Data for processing:
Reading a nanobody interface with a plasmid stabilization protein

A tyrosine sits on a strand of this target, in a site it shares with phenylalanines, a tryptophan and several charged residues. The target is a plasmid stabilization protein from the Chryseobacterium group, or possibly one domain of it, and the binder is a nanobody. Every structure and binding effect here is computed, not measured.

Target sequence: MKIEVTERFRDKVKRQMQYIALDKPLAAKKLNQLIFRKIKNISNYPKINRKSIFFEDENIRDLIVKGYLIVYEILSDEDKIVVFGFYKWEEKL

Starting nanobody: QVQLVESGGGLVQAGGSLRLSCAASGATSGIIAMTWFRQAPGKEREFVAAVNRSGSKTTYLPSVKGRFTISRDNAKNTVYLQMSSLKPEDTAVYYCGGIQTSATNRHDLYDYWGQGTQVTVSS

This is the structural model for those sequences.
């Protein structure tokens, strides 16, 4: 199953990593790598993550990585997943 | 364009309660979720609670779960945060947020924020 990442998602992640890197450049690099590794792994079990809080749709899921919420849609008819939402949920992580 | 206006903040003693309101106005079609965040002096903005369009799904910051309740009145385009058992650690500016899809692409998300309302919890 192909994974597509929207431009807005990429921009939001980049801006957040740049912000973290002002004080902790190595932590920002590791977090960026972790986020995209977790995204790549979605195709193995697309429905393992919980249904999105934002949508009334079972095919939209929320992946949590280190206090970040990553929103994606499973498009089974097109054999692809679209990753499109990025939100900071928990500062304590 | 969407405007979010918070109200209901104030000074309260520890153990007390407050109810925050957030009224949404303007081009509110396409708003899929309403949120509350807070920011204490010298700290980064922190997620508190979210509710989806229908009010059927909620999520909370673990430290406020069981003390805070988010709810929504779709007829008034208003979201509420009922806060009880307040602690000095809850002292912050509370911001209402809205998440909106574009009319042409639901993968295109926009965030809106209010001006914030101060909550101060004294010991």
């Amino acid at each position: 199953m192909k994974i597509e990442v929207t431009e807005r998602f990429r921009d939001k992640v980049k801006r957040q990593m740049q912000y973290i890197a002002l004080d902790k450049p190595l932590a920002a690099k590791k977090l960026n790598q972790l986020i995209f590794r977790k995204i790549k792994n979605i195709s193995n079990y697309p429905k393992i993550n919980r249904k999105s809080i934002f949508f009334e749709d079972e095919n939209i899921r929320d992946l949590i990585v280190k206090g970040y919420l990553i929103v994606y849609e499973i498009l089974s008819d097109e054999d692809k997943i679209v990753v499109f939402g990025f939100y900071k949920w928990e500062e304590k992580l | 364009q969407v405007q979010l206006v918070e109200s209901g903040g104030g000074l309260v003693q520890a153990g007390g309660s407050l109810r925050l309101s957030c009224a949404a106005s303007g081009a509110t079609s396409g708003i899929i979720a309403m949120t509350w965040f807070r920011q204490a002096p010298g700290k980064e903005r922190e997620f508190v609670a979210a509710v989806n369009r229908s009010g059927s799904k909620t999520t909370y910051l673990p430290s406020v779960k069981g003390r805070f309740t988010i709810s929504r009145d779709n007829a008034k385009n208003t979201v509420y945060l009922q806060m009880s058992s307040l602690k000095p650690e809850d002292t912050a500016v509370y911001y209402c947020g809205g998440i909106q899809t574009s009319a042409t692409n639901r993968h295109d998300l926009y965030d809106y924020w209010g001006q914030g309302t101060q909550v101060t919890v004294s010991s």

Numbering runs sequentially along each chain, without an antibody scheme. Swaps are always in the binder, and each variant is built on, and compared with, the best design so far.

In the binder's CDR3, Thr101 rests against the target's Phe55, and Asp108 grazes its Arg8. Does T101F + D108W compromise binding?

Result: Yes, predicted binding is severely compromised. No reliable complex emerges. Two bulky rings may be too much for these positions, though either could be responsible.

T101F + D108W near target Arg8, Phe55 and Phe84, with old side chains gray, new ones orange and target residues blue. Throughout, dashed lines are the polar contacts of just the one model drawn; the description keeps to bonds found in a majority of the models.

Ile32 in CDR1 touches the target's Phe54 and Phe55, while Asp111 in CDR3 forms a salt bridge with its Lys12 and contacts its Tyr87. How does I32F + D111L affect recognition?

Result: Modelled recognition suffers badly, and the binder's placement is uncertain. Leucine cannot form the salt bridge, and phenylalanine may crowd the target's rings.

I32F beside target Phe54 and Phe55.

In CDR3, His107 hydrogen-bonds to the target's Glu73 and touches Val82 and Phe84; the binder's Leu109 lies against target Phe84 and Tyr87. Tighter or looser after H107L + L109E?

==

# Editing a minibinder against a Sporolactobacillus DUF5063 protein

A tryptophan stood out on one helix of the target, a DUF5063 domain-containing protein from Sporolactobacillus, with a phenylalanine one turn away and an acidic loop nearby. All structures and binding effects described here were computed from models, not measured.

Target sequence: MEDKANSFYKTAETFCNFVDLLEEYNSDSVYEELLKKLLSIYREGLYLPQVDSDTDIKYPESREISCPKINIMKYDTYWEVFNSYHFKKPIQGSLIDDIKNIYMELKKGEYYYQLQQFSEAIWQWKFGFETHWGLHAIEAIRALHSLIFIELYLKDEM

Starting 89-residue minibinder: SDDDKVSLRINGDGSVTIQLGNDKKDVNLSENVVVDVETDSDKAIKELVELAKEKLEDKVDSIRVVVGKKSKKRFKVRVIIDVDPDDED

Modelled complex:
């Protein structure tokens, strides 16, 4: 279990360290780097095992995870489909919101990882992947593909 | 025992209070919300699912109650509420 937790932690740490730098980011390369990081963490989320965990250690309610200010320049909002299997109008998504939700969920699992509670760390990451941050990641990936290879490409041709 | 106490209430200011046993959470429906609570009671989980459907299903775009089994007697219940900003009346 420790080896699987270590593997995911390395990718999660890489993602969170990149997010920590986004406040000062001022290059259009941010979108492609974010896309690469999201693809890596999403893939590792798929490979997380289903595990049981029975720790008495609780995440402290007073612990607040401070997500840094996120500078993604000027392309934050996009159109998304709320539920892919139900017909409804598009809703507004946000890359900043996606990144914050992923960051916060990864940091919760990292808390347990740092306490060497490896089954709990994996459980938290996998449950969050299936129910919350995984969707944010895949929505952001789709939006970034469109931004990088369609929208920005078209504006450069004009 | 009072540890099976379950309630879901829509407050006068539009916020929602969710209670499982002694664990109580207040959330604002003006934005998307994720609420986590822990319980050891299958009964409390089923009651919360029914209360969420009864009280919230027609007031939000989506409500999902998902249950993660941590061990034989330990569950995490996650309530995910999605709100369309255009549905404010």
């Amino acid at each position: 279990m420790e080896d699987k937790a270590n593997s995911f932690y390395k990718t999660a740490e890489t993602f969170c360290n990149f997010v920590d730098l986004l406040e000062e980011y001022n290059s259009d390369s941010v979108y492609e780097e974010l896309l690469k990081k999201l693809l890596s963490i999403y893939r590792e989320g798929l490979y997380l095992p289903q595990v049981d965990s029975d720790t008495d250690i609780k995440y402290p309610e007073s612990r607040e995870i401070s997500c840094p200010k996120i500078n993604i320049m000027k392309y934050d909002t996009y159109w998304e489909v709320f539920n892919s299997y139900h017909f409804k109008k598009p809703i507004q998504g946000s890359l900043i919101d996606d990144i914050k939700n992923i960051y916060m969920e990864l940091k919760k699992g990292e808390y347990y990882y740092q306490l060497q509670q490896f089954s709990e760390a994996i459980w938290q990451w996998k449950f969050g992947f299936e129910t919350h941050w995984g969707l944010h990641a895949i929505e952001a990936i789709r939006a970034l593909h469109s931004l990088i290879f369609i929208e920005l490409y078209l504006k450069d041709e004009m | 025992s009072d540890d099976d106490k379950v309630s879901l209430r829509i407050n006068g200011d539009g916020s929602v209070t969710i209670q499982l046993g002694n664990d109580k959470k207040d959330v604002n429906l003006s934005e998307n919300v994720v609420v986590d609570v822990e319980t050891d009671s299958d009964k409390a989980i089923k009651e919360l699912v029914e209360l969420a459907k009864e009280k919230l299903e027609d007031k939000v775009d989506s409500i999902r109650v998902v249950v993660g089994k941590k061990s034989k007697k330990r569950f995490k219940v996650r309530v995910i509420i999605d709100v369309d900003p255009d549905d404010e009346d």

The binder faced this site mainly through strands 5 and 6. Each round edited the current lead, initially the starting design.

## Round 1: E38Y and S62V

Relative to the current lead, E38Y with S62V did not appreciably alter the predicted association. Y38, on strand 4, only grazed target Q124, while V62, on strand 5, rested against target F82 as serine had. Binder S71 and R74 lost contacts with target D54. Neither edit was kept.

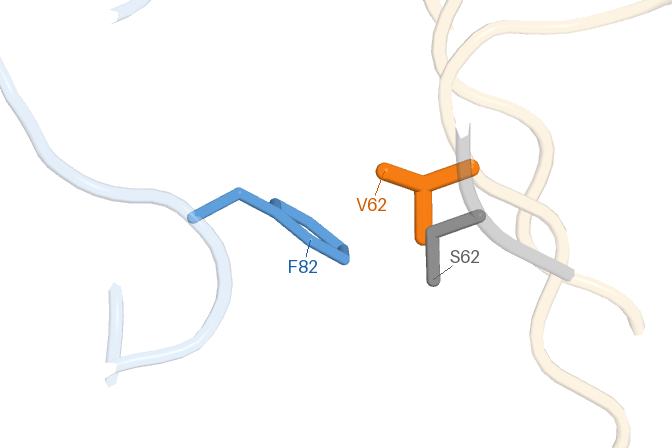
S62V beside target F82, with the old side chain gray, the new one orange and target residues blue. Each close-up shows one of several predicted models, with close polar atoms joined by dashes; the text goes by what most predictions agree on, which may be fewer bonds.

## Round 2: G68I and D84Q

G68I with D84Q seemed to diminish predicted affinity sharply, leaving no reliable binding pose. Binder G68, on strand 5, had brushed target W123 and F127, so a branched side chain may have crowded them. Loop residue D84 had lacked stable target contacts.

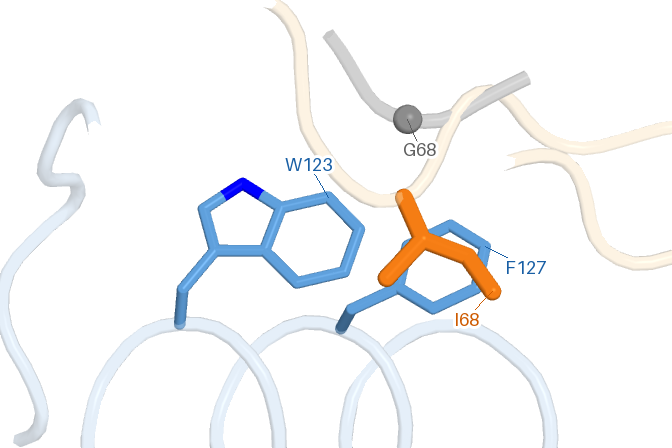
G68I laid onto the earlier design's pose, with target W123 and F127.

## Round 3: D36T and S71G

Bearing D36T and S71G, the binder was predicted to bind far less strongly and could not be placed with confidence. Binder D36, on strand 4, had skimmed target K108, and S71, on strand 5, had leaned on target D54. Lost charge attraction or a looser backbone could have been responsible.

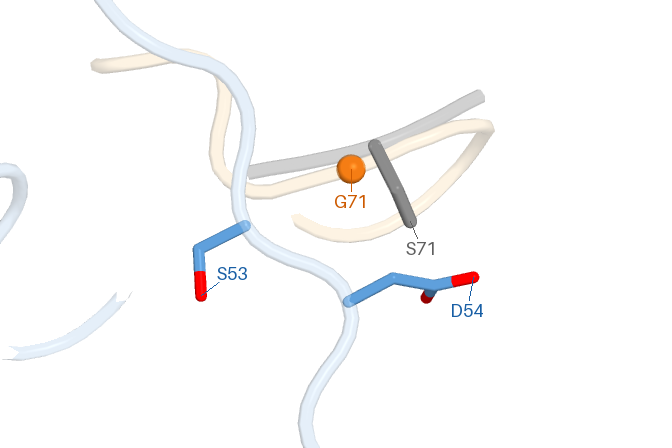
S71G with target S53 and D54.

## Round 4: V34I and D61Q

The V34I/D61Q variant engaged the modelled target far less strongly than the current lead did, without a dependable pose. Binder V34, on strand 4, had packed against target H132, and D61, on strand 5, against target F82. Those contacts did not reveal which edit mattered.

Exercise directions: Show me each line of the listing above with "beside" in it.

Exercise result:
I32F beside target Phe54 and Phe55.
S62V beside target F82, with the old side chain gray, the new one orange and target residues blue. Each close-up shows one of several predicted models, with close polar atoms joined by dashes; the text goes by what most predictions agree on, which may be fewer bonds.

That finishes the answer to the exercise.